起初,他随意扯了几句朝堂之事,韶映欢轻声应和,并不多言,过了一会儿,他话锋一转,开始忆当年。
“阿欢。”他开口唤她的小名,“朕记得,再过几月便是昀儿二十一岁生辰……”
韶映欢心头突地一震,沐弘寅怎么可能会记得儿子的生辰?
那个时候,他处心积虑求娶她,为的就是倚仗外戚助他成事,但他也同时防着外戚坐大,从一开始便防着她,不让她有孕。
那些年,他亏欠了她不知多少,那是他的污点,是她的伤疤,他向来都是选择性的遗忘,而她则是铭记那伤痛,不再与他交心。
他们薄如纸翼的夫妻关系也正是因为她坚持要生下沐昕昀而彻底分道。
从生下沐昕昀之后,沐弘寅对沐昕昀几乎是视而不见,二十年来不闻不问。
这无非是向朝臣传达一个信号,中宫嫡子是不会成为继承人的,那些蠢蠢欲动想要站队的人,还是各自为营、安分守己的好。
可眼前这个沐弘寅,他和她从沐昕昀出生开始聊,聊那天的天象异常,聊沐昕昀这些年的成长,聊沐昕昀的喜好,聊沐昕昀修行的进展。
总之,只要与沐昕昀有关的,他什么都问,事无巨细。
这样的一问一答间,韶映欢从一开始生出疑虑,到后来已经可以肯定,眼前的人不可能是沐弘寅。
只是,这人毫不避讳地进入中宫,又对她、对沐昕昀如此熟悉,背后之人到底是谁?目的何在?而真正的沐弘寅此刻又在哪里?
韶映欢唯恐打草惊蛇,不得不强打起精神应对。
就这样一直聊到深夜。
见她眉眼间露出疲态,沐弘寅呵呵一笑,遂站起身来,“今日夜深,阿欢恐是乏了,不如早些歇息吧。”

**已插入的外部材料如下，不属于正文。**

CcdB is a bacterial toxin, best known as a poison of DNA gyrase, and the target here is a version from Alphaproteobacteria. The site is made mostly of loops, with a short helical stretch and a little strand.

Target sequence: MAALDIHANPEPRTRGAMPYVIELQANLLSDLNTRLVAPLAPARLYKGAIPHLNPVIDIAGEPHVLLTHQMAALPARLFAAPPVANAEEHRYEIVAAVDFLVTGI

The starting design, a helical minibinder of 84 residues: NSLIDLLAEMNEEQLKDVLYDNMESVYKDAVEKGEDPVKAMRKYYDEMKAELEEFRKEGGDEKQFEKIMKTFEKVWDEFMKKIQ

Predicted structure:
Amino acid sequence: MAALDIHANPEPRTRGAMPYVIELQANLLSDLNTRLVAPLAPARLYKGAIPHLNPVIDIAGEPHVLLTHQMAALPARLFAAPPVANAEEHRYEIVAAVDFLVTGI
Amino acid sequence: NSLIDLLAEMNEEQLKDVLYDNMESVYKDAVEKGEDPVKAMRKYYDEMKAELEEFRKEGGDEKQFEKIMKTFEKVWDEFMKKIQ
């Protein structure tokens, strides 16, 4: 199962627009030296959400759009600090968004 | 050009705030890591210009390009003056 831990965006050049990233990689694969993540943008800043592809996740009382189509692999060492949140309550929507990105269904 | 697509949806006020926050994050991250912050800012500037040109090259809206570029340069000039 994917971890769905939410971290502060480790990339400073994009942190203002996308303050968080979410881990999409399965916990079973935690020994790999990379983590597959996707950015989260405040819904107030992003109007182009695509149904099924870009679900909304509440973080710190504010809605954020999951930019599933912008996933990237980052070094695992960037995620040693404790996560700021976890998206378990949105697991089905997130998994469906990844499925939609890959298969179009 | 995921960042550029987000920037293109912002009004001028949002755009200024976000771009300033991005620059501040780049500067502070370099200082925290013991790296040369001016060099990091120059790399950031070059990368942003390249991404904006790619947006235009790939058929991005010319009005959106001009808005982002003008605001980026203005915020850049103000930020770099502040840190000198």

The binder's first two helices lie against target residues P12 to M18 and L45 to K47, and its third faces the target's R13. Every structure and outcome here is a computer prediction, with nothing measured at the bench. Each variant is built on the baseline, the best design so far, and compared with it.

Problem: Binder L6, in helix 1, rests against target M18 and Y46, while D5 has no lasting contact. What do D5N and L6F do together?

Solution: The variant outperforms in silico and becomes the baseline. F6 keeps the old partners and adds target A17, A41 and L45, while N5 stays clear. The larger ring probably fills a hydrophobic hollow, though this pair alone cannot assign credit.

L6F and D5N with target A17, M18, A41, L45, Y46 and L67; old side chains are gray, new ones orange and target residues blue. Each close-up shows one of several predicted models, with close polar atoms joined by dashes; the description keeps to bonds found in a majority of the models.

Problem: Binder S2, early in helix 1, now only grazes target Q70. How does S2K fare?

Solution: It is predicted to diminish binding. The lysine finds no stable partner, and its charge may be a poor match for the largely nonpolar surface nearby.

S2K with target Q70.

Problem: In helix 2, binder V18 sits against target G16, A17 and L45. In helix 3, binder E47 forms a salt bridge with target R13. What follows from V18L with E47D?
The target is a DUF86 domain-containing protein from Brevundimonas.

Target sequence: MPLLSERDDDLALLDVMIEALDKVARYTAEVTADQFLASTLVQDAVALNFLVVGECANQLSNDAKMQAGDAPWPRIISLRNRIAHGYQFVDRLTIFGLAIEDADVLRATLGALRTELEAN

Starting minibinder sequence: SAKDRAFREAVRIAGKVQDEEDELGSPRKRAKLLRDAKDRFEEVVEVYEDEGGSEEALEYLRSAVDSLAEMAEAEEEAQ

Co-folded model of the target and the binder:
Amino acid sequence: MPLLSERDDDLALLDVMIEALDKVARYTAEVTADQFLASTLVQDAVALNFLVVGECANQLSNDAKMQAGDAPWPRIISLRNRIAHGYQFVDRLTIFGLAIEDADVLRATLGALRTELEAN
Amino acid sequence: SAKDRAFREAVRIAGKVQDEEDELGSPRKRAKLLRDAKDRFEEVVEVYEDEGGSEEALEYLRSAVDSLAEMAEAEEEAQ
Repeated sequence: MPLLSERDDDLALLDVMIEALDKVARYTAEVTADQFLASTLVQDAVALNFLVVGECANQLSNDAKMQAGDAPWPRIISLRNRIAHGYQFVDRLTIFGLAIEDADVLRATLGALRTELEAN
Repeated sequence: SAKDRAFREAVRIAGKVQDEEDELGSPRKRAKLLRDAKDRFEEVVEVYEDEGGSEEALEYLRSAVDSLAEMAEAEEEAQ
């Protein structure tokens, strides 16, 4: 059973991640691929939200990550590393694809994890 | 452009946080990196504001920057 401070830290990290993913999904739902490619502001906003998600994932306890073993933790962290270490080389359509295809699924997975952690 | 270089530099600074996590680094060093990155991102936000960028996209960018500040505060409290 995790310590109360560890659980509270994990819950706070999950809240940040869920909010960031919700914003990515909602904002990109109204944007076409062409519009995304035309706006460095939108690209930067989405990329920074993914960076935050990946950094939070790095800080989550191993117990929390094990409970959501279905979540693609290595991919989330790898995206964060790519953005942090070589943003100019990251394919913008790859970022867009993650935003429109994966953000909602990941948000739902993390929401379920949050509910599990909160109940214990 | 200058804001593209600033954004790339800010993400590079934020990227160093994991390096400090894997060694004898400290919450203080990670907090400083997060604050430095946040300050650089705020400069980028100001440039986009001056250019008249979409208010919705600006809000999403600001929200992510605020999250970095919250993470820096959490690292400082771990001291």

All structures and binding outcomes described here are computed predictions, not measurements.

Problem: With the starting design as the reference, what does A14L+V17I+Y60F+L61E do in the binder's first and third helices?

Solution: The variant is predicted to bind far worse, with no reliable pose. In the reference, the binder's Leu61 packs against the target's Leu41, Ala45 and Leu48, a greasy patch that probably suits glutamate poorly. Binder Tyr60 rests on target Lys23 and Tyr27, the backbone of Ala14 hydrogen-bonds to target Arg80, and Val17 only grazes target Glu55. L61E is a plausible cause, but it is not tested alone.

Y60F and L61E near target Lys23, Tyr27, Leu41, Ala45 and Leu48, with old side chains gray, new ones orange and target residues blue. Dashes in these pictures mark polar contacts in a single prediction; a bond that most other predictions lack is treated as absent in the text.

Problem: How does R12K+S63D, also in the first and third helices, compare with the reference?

韶映欢心下一喜,以为他终于要离开了,哪知他竟传人进来伺候他洗漱,他要在中宫留宿。
眼看他将衣物一件一件褪去,韶映欢心头如同擂鼓。
沐弘寅不是好丈夫却算得上是一个好皇帝,不仅仅是将朝堂治理得井井有条,在后宫的平衡上也颇有章法,这一点,韶映欢心中是肯定的。
自从她生下沐昕昀和他彻底摊牌之后,每个月的初一和十五,沐弘寅依旧会遵照祖制来中宫。
刚开始,他们甚至都没有交谈,等到子时一过,他便会起身回他自己的寝宫。
后来,时间一长,他们慢慢找到了真正的君臣相处模式。
之后,他们一个主内一个主外,一个唱红脸一个唱白脸,倒是配合得十分默契。
关系缓和后,沐弘寅也曾想要修补二人的夫妻情意,却在夫妻之事上被她一再推开。
堂堂帝王颜面,岂容她一再推拒,那之后,他们便只有夫妻之名,再未行过夫妻之实。
眼前这个人,他褪去了外衫,走到床边,看着仍站在堂中的她,眼中有明显的欲.火,甚至还有一丝按压不住地兴奋,“阿欢为何还不更衣?”